• WHAT YOU SHOULD DO
What lines below include the string "orange"? Pick them out and copy them.

• MATERIAL PROVIDED
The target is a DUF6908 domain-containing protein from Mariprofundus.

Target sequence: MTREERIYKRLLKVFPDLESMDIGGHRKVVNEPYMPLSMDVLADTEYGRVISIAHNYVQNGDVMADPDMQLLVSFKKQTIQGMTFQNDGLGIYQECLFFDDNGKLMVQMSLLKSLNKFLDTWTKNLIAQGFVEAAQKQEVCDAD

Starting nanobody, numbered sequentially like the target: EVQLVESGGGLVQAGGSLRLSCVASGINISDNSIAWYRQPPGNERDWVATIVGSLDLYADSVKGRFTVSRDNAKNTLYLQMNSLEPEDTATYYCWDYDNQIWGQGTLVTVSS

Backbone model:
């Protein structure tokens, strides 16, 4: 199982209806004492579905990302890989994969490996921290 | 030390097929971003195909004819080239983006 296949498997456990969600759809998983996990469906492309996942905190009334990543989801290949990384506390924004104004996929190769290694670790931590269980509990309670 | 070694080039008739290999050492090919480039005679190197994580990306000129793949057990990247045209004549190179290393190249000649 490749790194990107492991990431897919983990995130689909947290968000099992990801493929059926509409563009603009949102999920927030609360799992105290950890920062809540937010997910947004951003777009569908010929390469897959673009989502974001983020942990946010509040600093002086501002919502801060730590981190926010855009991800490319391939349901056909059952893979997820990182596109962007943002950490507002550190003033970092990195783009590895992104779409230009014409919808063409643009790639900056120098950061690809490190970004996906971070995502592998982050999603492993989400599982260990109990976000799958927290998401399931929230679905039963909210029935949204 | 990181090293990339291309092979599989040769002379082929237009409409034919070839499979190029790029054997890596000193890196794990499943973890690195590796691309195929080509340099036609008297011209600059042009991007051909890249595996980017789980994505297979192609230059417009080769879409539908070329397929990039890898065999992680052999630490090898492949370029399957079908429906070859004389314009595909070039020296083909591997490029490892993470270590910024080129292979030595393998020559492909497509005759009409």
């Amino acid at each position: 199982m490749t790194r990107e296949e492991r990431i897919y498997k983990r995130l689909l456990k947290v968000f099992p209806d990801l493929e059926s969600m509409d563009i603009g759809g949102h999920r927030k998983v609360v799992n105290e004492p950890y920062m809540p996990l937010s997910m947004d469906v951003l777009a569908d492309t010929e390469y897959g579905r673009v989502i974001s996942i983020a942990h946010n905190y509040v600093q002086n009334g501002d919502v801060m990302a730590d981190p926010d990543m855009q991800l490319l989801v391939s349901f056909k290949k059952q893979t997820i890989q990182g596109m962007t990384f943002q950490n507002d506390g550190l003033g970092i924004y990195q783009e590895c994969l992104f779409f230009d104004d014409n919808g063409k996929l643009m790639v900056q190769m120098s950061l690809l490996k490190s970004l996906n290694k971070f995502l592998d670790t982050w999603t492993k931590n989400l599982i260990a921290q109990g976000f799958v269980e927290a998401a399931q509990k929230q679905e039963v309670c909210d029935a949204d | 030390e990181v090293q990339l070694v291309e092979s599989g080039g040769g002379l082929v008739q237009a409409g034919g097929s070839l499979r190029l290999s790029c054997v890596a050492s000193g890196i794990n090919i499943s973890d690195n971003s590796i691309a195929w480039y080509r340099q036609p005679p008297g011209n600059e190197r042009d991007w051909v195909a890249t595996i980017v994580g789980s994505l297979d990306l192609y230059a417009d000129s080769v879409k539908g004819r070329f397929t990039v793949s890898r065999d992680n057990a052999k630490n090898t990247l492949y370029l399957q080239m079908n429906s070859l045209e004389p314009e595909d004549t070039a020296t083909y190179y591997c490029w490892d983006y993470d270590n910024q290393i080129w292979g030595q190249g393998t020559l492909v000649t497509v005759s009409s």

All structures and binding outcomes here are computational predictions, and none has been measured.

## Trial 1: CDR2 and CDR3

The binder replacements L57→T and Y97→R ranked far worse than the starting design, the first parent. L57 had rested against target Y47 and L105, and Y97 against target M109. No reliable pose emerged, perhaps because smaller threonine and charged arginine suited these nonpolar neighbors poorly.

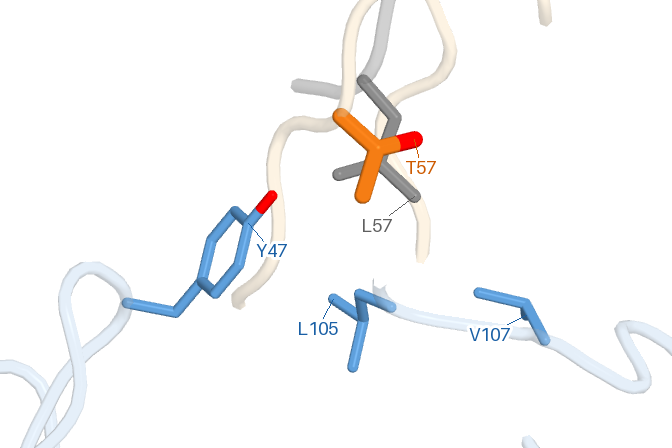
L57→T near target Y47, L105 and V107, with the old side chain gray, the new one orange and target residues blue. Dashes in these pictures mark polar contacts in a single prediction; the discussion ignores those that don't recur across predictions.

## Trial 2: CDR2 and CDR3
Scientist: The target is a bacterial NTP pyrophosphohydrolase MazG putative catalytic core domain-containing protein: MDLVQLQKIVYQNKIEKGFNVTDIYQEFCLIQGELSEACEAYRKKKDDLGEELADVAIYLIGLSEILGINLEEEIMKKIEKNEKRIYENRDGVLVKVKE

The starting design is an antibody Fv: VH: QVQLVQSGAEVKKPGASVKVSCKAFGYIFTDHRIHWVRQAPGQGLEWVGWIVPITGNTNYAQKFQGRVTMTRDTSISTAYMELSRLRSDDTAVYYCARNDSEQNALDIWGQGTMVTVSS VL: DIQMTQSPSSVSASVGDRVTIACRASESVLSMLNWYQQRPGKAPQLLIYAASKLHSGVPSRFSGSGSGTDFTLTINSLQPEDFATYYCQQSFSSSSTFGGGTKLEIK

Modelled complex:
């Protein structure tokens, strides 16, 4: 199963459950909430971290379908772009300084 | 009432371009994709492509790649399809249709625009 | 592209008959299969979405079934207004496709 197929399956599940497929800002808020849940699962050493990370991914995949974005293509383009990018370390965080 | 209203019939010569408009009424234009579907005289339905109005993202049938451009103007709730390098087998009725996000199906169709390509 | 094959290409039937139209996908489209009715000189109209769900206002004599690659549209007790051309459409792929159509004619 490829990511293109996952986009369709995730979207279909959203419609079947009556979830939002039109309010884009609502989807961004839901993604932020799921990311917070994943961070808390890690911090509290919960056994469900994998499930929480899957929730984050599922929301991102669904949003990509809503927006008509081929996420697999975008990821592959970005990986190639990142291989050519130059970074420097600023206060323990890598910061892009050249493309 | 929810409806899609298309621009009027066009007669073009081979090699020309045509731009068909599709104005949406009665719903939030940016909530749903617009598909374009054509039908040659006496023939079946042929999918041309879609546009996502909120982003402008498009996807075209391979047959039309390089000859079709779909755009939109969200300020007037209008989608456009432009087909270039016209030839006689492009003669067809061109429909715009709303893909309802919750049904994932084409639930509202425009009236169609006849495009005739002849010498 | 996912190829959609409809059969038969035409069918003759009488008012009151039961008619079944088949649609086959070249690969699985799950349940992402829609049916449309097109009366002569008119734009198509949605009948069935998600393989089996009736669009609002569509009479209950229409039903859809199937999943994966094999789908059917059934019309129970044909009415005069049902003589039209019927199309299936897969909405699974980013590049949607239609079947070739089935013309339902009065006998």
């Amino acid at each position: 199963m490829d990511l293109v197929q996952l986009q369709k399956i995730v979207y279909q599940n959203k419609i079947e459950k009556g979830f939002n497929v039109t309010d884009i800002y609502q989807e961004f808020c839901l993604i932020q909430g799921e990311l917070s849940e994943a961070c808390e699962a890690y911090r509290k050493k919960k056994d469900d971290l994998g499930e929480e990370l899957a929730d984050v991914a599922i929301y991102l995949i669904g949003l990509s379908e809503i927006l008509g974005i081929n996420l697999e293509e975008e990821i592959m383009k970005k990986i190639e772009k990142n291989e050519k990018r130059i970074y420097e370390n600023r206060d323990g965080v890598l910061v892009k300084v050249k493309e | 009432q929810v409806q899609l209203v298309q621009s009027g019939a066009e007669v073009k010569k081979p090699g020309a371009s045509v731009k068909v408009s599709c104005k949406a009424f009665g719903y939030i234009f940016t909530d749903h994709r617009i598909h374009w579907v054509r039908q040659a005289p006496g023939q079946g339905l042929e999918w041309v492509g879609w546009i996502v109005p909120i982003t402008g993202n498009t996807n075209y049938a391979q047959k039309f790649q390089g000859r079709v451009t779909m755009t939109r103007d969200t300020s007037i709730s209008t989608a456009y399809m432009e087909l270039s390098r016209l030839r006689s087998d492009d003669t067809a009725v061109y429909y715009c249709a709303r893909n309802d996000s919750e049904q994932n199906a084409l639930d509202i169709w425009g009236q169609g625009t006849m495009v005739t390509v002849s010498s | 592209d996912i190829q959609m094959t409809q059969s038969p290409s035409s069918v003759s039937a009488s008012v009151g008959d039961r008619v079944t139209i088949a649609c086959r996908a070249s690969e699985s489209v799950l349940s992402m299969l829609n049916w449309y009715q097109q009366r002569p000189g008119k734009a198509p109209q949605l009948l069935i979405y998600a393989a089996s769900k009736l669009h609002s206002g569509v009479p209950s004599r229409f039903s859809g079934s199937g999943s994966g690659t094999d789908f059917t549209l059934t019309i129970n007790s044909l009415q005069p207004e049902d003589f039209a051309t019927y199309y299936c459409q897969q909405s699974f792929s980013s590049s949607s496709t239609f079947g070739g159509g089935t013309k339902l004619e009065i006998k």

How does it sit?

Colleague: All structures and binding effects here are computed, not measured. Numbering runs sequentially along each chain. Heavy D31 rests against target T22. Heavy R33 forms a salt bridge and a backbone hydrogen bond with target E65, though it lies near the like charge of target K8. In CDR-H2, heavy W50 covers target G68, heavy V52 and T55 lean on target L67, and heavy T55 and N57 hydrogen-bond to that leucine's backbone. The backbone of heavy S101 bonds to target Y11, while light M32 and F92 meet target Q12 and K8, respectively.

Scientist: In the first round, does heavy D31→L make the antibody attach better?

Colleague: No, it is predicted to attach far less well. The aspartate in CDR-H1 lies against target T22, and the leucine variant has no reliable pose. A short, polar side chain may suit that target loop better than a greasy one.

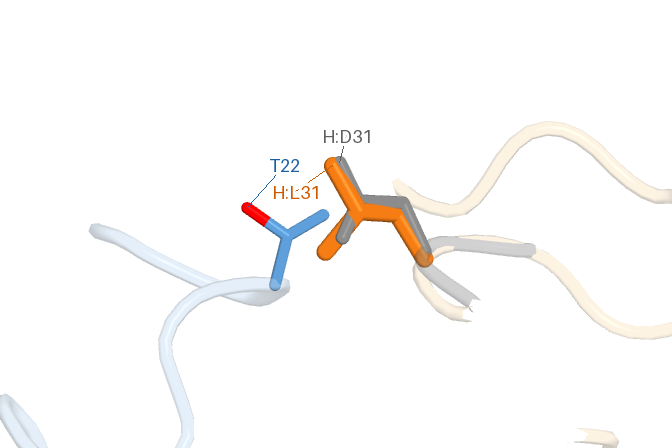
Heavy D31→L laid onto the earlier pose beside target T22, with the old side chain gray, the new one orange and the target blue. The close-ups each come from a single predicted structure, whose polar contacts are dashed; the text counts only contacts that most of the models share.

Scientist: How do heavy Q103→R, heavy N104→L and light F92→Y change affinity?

• RESULT FOR THIS EXERCISE
L57→T near target Y47, L105 and V107, with the old side chain gray, the new one orange and target residues blue. Dashes in these pictures mark polar contacts in a single prediction; the discussion ignores those that don't recur across predictions.
Heavy D31→L laid onto the earlier pose beside target T22, with the old side chain gray, the new one orange and the target blue. The close-ups each come from a single predicted structure, whose polar contacts are dashed; the text counts only contacts that most of the models share.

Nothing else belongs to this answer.